Suppose that we are given a random variables $x$ that is uniformly distributed on the interval $[-1,1]$. We are also given $y$ that is uniformly distributed on $[-1,3]$. Find the expected value of $E(\frac{x}{y})$ assuming that $x$ and $y$ are independent.

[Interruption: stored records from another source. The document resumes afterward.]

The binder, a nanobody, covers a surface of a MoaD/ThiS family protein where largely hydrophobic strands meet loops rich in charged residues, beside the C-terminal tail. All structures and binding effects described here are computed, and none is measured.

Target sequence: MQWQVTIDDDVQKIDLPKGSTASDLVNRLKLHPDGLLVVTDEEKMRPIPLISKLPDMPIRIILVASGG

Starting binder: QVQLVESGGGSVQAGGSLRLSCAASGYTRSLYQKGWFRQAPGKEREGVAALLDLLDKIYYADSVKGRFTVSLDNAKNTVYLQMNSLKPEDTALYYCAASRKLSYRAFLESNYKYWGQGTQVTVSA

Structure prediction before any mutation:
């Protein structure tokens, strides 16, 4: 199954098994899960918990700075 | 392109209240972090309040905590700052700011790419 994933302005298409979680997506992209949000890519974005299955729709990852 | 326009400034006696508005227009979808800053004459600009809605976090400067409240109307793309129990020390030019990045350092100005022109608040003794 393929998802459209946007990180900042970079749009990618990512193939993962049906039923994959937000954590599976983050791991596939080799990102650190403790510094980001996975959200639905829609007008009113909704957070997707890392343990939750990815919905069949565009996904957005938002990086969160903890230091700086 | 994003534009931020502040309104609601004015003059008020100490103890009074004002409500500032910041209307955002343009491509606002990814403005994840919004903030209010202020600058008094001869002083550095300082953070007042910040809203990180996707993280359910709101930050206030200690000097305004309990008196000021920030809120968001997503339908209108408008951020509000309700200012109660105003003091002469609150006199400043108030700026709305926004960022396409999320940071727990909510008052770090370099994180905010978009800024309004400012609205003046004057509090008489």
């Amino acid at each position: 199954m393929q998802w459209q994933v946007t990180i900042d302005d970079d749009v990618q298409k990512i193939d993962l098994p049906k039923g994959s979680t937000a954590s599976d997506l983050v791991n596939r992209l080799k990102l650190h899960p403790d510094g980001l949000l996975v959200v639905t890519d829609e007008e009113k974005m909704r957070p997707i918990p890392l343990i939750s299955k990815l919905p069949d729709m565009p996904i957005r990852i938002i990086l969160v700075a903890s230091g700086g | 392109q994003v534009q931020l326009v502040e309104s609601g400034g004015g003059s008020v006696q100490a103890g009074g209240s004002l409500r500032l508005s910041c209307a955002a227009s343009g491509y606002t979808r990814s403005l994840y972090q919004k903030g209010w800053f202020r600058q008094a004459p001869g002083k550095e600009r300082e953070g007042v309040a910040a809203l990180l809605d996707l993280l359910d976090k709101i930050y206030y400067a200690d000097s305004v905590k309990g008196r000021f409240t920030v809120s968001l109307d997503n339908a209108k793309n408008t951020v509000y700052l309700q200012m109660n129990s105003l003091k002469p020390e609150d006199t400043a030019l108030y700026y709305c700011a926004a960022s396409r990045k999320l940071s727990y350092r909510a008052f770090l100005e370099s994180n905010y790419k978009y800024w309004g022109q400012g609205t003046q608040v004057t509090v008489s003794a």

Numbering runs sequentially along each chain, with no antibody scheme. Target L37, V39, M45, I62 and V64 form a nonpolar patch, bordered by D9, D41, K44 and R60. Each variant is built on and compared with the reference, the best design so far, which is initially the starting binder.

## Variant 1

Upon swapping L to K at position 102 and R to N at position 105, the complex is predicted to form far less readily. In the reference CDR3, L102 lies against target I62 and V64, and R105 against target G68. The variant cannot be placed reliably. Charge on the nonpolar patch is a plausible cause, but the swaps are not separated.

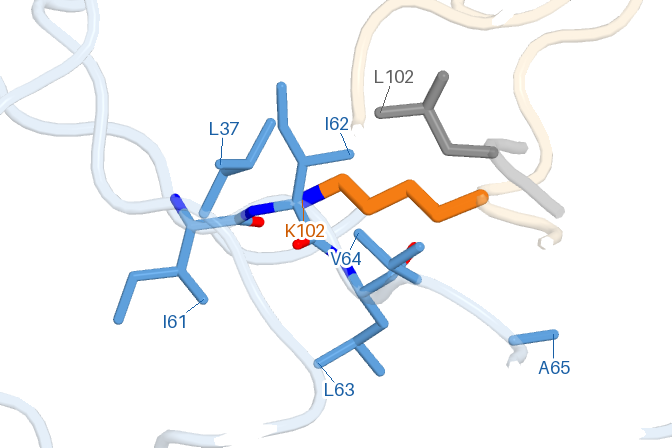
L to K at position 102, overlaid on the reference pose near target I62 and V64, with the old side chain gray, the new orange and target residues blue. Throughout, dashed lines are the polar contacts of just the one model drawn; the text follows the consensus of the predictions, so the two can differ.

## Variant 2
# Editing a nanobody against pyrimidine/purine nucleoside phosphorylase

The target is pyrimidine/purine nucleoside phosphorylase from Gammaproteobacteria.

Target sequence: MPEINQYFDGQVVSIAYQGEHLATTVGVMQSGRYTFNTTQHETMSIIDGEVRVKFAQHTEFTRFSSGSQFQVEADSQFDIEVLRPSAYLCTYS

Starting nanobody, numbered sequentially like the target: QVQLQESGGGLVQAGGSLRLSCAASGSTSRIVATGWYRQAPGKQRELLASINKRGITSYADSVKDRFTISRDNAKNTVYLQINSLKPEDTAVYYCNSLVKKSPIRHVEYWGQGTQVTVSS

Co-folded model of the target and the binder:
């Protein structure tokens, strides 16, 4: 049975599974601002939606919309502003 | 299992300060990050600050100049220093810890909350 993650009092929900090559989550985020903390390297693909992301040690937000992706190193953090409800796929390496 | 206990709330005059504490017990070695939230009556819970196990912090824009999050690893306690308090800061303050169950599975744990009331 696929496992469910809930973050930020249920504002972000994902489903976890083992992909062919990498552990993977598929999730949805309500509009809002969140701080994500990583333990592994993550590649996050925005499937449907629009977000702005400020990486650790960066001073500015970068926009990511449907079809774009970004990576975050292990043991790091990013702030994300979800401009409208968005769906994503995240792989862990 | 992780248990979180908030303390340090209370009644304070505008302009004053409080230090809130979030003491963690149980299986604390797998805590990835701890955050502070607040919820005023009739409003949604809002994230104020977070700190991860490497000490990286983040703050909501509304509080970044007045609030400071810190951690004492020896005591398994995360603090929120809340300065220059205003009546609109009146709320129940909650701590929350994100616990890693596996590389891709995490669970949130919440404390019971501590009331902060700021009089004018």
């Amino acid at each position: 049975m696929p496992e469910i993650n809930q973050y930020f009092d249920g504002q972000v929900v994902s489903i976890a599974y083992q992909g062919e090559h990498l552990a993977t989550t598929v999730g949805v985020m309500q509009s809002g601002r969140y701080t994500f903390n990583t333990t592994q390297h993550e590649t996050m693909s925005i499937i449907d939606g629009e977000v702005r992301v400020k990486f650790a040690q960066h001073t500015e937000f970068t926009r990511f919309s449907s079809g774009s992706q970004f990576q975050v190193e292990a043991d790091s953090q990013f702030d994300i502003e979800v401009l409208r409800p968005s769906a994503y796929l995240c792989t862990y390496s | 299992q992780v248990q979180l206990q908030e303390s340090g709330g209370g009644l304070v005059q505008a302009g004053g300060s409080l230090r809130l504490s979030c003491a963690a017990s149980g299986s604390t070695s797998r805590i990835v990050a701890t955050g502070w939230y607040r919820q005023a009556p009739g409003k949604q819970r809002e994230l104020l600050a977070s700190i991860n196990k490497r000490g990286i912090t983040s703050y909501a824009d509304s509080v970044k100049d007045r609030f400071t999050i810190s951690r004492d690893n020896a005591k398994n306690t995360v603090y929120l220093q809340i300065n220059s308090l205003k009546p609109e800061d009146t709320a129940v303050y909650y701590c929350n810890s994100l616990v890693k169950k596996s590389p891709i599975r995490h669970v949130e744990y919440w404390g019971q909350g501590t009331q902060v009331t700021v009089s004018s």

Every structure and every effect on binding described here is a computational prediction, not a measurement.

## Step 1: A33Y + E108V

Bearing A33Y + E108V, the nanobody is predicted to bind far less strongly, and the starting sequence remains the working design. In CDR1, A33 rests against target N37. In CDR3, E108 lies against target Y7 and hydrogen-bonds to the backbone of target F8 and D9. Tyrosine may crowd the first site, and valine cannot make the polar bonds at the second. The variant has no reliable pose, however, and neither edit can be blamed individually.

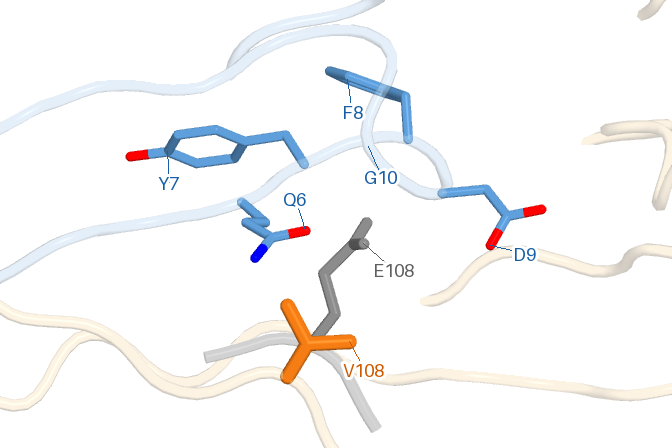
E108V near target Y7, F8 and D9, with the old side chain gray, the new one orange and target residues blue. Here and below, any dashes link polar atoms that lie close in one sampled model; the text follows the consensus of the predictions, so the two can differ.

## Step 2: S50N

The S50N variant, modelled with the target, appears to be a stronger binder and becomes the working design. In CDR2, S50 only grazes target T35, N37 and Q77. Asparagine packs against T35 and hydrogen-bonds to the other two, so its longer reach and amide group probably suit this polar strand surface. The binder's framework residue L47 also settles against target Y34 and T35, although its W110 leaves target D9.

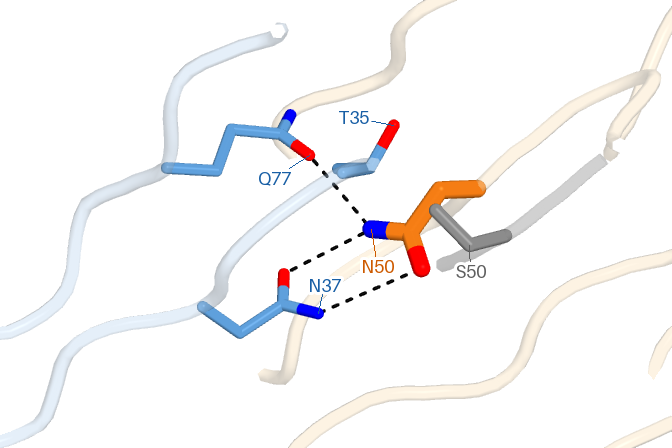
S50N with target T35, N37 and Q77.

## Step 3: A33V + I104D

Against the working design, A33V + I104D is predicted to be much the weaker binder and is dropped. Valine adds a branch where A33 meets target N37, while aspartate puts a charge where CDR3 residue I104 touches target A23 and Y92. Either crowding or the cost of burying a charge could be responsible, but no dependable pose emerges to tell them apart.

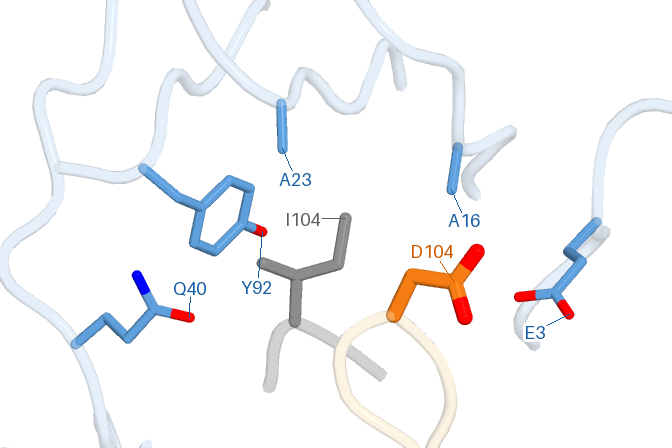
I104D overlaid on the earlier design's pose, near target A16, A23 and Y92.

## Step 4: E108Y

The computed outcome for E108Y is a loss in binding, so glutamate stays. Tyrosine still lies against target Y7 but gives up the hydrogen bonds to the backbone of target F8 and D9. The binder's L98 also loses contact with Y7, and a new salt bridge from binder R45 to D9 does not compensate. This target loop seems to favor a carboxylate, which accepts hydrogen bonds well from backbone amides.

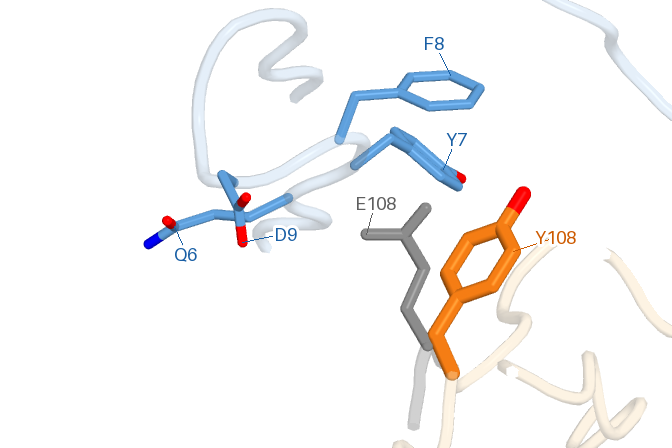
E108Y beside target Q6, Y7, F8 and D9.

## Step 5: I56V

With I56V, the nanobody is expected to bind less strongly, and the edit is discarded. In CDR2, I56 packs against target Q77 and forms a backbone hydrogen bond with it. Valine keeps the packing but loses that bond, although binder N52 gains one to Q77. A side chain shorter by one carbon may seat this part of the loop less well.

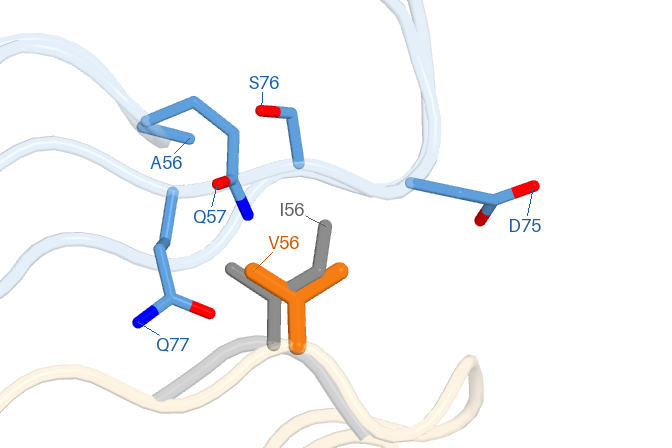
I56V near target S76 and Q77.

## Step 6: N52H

The distribution functions for $x$ and $y$ is: \begin{eqnarray*} f_x(x) &=& \frac{1}{2} \\ f_y(y) &=& \frac{1}{4} \\ \end{eqnarray*} Now for the expected value. \begin{eqnarray*} E(\frac{x}{y}) &=& \int_{-1}^{1} \int_{-1}^{3} { \frac{x}{8y} } dy dx = \int_{-1}^{1} \frac{x}{8} \ln{|y|} \Big|_{y = -1}^{ y = 3} dx \\ E(\frac{x}{y}) &=& \int_{-1}^{1} \frac{(\ln3)x}{8} dx \\ E(\frac{x}{y}) &=& 0 \\ \end{eqnarray*}

Is my solution correct? I am concerned that I have a problem because the function I am integrating is dividing by $0$ when $y = 0$.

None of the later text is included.